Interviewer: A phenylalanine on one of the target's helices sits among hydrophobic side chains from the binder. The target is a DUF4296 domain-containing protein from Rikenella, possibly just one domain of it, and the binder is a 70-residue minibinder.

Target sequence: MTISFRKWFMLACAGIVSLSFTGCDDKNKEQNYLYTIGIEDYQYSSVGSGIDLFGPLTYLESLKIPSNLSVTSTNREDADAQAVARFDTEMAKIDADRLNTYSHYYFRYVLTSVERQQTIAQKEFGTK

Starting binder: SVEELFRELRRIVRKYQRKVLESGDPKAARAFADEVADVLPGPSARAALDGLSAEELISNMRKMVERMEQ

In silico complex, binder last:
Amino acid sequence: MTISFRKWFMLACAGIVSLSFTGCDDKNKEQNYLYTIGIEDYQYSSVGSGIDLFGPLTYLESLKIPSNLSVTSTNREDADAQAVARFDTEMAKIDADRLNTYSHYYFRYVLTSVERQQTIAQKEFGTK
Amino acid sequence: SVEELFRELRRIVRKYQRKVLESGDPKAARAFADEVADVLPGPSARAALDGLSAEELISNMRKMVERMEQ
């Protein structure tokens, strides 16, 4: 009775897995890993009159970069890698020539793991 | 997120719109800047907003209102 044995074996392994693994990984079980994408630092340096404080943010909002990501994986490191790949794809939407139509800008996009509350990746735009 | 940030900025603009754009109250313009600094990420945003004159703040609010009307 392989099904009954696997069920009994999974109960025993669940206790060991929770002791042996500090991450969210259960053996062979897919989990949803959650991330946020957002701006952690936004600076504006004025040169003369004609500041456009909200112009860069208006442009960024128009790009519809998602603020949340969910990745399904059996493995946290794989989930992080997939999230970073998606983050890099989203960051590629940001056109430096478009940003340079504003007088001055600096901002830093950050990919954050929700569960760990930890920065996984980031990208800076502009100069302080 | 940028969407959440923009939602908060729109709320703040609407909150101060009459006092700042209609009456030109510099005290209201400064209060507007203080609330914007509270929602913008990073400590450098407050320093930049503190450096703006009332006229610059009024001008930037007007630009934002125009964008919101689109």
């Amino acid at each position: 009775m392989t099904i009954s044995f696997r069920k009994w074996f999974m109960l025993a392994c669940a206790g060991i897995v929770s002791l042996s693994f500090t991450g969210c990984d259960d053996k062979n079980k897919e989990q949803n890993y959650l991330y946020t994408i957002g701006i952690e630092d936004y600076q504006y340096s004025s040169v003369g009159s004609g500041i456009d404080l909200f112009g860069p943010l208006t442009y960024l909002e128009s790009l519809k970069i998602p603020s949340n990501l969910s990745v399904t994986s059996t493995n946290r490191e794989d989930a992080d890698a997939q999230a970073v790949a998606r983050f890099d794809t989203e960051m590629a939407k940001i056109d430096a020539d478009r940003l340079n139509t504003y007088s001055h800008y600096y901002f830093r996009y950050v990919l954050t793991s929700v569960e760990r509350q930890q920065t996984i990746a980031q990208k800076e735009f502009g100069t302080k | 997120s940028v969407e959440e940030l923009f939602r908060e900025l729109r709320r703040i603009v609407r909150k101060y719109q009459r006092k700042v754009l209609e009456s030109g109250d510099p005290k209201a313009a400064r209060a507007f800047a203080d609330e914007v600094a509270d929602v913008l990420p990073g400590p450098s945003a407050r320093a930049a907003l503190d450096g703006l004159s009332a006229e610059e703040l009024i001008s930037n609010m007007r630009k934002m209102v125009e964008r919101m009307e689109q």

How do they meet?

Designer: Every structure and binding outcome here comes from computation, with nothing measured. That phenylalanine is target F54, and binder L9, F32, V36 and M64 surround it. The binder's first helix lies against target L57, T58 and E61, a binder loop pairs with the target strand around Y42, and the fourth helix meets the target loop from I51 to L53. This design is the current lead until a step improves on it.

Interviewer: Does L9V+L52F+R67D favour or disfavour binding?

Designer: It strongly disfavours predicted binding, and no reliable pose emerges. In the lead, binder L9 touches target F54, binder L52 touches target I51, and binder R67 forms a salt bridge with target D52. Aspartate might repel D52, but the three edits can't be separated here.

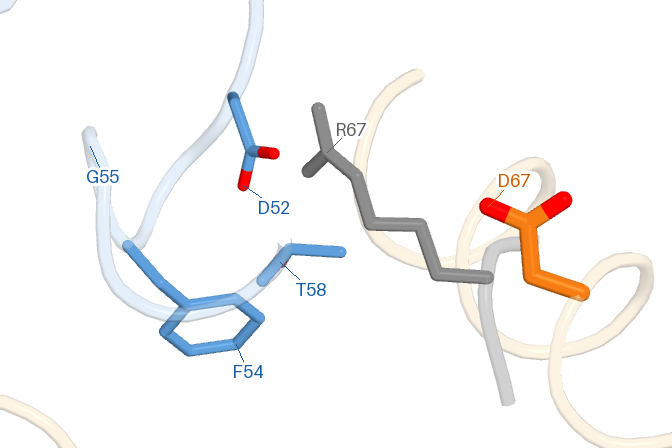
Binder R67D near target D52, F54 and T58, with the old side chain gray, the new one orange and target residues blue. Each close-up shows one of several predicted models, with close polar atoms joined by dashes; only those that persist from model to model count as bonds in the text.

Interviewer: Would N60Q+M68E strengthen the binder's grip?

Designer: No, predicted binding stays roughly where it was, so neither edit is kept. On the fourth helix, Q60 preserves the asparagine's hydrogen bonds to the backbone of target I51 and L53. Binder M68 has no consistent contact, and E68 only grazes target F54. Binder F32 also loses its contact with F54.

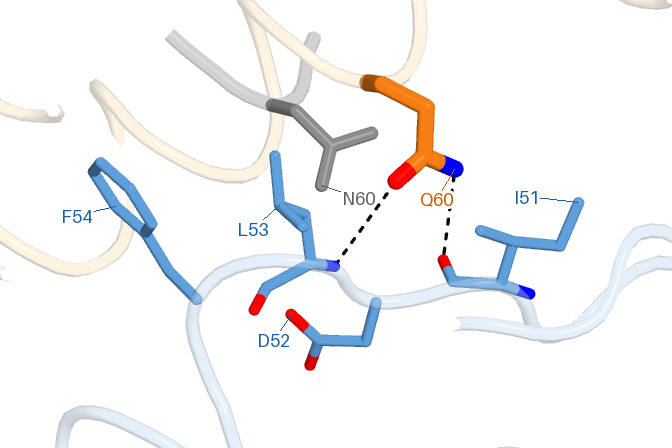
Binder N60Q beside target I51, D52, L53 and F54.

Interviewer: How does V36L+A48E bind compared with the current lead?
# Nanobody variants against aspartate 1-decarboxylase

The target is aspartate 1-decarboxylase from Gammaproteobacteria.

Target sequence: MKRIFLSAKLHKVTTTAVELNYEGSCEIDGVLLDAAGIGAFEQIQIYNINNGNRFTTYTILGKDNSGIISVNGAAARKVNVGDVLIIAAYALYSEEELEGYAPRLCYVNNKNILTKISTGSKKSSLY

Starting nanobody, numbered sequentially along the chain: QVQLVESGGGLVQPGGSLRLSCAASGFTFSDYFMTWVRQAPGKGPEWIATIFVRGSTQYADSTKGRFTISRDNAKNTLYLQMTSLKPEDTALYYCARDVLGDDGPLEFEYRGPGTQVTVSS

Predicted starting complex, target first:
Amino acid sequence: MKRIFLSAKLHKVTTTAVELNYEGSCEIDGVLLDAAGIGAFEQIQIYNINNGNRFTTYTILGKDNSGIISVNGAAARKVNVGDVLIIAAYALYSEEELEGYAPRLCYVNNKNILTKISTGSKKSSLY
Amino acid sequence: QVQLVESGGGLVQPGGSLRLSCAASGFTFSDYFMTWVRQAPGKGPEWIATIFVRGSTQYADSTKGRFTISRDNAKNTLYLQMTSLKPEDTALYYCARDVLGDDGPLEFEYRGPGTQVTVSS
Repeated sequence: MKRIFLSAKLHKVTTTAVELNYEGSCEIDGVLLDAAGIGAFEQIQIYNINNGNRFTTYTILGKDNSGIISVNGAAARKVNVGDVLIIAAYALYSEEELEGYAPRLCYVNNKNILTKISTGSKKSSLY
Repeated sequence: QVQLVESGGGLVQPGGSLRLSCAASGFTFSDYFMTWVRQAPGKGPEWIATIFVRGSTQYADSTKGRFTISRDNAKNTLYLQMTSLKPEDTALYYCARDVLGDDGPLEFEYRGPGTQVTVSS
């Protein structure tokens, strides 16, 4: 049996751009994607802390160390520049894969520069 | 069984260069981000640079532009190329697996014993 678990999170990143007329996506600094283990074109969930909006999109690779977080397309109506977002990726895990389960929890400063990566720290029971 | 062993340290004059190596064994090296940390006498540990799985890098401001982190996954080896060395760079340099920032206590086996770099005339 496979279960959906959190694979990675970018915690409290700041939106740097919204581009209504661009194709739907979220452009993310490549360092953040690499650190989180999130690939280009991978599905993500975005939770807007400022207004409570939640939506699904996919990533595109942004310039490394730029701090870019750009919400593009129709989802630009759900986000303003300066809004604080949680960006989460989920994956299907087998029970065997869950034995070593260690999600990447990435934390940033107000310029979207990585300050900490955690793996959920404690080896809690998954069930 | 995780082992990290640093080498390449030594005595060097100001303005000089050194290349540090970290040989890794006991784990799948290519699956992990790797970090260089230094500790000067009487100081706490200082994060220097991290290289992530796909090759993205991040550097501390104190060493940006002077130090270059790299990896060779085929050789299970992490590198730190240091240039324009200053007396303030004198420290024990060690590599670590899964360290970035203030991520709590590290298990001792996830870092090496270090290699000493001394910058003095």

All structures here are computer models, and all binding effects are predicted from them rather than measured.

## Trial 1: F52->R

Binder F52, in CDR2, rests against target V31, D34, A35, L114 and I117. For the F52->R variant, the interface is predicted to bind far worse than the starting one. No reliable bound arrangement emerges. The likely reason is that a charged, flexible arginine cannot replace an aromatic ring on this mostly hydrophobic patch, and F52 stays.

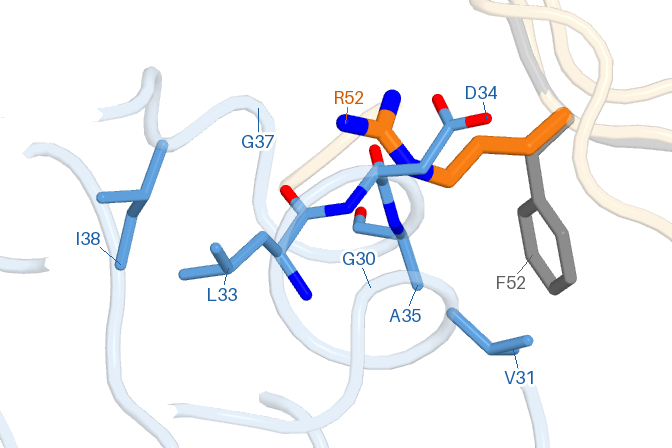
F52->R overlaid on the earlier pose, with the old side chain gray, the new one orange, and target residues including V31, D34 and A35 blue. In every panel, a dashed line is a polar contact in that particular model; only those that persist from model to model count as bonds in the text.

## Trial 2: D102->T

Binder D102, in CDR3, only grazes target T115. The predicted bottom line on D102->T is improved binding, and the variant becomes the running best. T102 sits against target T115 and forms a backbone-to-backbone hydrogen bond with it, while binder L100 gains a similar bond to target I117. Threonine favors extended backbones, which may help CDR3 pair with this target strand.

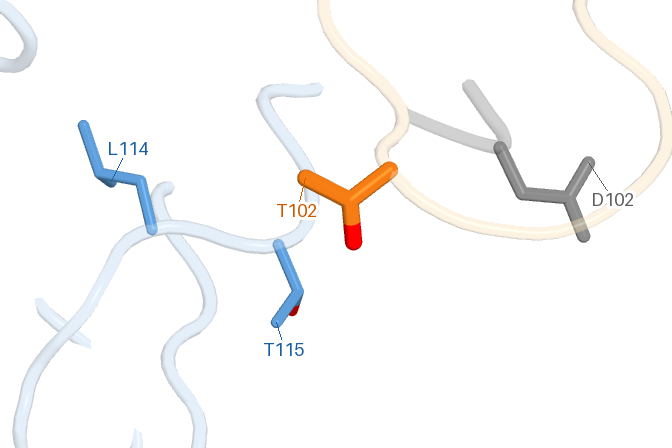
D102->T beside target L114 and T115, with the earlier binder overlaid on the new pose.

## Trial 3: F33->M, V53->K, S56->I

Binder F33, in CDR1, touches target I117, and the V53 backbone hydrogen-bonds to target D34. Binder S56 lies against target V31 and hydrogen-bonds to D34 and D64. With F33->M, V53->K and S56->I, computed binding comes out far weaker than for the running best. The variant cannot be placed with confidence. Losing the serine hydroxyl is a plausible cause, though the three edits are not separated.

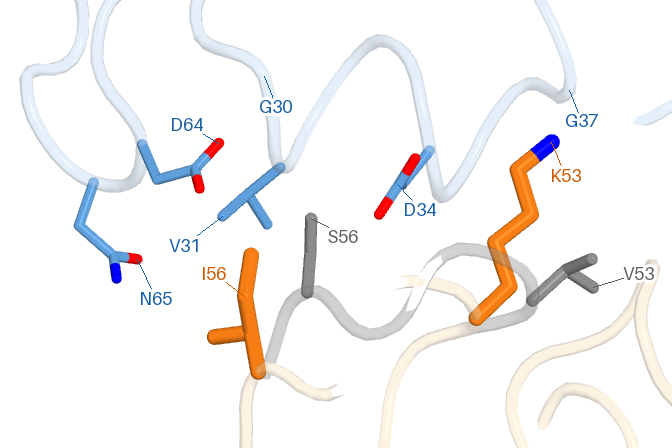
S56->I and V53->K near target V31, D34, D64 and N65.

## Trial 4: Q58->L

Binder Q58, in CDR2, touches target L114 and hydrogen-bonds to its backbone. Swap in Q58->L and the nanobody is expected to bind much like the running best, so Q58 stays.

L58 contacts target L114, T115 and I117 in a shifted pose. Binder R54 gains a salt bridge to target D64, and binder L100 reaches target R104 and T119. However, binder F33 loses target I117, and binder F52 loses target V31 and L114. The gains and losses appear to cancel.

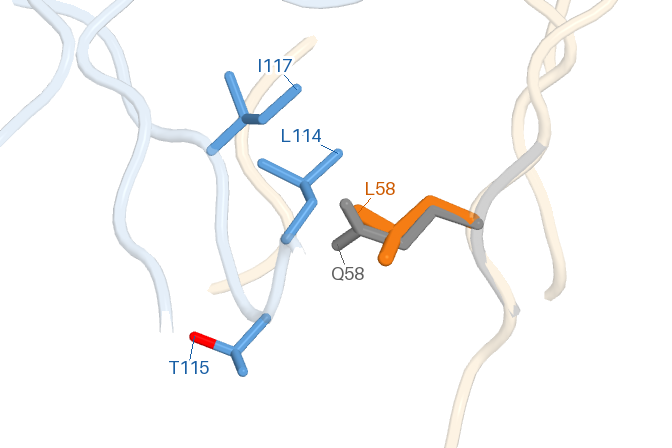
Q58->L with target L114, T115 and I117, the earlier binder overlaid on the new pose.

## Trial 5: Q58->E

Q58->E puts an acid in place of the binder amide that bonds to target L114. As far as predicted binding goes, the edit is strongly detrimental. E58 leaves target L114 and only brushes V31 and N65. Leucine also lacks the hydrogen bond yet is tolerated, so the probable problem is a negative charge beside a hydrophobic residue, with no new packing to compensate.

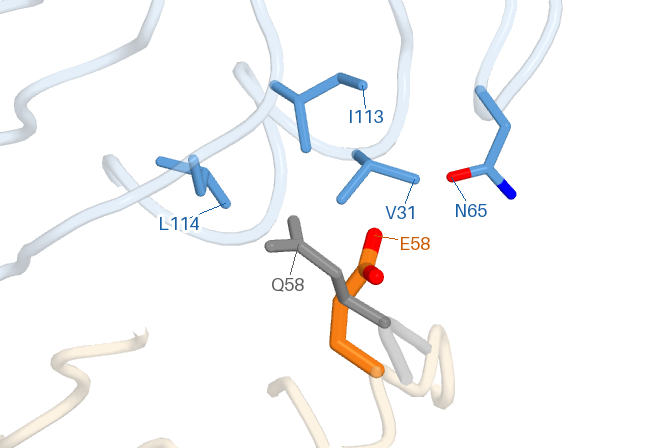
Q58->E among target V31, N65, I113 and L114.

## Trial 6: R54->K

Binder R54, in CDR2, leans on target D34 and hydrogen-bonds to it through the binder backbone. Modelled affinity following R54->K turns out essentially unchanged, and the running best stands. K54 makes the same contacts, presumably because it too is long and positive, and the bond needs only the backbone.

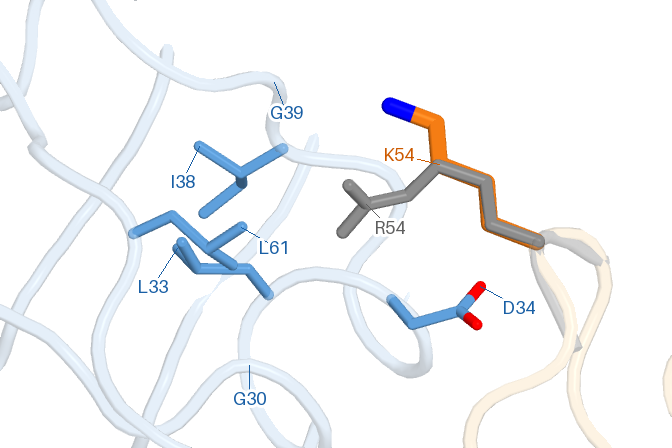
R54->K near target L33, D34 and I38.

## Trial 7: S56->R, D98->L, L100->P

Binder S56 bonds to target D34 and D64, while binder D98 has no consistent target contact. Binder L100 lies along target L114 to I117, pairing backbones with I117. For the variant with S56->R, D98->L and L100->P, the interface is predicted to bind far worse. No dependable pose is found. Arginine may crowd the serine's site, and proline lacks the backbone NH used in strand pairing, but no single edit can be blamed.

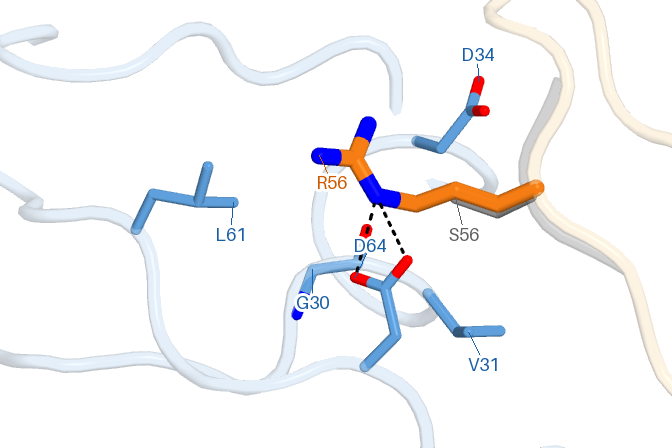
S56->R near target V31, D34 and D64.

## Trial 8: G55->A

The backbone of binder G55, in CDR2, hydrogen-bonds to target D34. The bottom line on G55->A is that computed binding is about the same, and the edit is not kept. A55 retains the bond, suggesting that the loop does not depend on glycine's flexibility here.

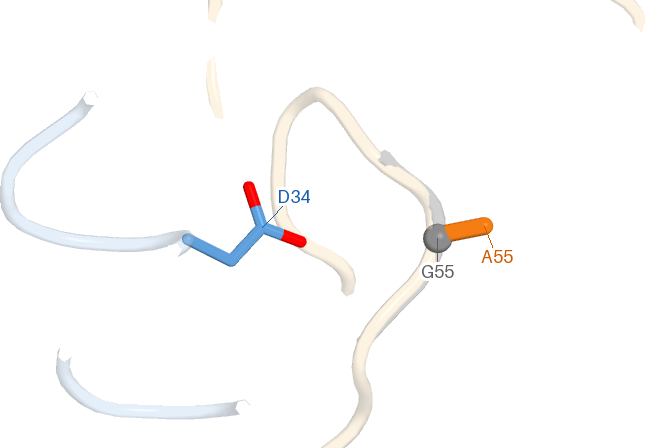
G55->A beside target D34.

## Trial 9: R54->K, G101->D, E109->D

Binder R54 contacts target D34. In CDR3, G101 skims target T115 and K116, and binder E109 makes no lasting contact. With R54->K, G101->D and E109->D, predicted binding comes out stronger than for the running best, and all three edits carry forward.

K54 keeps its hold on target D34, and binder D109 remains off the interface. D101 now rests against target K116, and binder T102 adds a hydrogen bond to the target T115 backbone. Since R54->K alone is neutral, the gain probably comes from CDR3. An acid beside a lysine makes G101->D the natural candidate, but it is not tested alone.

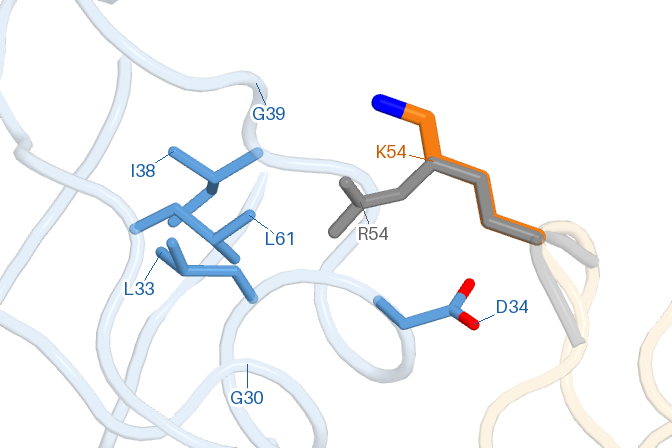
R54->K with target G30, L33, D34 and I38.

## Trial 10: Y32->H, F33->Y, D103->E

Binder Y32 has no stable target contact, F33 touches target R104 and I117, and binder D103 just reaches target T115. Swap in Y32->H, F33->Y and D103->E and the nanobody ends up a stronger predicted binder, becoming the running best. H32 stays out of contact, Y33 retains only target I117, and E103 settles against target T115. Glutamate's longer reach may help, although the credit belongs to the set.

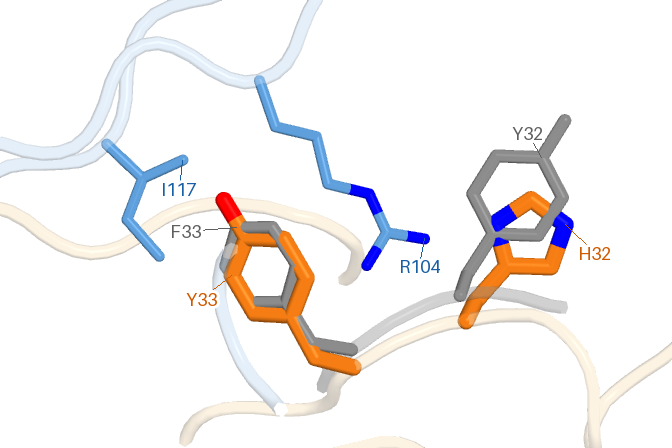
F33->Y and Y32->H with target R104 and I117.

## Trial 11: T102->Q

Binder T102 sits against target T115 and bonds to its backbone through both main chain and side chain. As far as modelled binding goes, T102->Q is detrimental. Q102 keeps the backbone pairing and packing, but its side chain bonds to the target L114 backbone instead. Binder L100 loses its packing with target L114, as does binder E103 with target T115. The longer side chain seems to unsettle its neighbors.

----------------

Answer with a number only: how many lines above have the word "current"?

2